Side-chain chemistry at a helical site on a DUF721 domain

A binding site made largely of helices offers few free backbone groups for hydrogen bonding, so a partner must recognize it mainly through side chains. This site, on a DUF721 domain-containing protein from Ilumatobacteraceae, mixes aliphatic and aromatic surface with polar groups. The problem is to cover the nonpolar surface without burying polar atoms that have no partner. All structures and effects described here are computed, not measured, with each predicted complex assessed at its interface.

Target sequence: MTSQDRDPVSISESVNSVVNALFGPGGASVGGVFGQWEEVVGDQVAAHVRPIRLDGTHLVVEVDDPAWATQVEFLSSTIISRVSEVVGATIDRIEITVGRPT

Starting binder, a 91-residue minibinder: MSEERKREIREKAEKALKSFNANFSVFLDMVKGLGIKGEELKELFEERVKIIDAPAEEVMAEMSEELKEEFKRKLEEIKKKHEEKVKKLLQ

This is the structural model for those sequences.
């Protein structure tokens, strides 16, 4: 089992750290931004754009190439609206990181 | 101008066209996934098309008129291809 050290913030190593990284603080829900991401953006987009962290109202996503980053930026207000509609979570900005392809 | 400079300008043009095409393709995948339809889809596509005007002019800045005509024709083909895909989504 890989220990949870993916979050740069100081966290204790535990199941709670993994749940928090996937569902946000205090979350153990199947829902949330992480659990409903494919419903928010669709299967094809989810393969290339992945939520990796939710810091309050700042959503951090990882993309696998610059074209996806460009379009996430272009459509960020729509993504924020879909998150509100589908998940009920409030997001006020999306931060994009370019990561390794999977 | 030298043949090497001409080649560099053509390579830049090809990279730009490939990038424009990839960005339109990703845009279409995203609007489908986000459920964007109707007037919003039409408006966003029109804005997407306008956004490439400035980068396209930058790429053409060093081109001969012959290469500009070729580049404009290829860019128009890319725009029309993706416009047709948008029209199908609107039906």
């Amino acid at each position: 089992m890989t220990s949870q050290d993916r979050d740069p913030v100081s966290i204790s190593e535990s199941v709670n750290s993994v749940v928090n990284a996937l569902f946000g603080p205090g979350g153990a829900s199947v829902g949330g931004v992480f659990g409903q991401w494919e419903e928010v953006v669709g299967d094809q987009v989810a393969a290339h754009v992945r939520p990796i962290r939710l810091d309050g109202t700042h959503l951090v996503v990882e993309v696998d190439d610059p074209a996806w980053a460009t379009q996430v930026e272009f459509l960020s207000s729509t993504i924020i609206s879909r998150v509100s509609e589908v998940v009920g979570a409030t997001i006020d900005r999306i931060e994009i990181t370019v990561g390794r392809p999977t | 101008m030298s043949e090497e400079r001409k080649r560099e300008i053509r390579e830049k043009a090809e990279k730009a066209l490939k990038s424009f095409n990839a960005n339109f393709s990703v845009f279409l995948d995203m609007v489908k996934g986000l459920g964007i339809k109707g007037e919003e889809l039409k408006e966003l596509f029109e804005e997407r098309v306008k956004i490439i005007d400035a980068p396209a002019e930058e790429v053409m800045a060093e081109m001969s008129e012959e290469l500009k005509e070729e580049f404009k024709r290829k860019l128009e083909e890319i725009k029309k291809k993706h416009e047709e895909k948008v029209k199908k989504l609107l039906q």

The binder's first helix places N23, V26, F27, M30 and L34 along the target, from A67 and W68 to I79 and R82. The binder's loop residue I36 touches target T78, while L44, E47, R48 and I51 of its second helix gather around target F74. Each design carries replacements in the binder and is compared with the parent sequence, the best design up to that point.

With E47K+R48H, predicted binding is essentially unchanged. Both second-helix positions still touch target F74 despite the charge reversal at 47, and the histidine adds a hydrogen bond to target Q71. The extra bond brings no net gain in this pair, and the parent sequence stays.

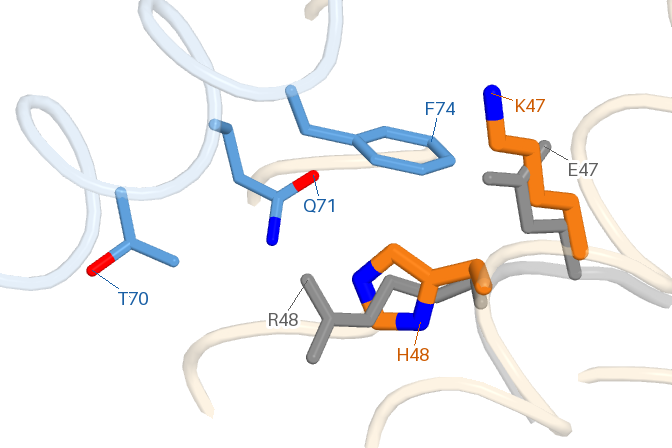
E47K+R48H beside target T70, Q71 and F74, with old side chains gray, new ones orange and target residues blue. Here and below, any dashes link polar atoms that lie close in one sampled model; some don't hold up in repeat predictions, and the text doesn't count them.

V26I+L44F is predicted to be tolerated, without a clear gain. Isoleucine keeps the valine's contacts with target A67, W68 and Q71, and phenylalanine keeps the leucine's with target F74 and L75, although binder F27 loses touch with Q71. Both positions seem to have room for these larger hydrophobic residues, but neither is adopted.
______________________________
▶ _ASSIGNED TASK_
Report the number of lines above containing the word "site", with no other text.

▶ _WRITTEN ANSWER_
2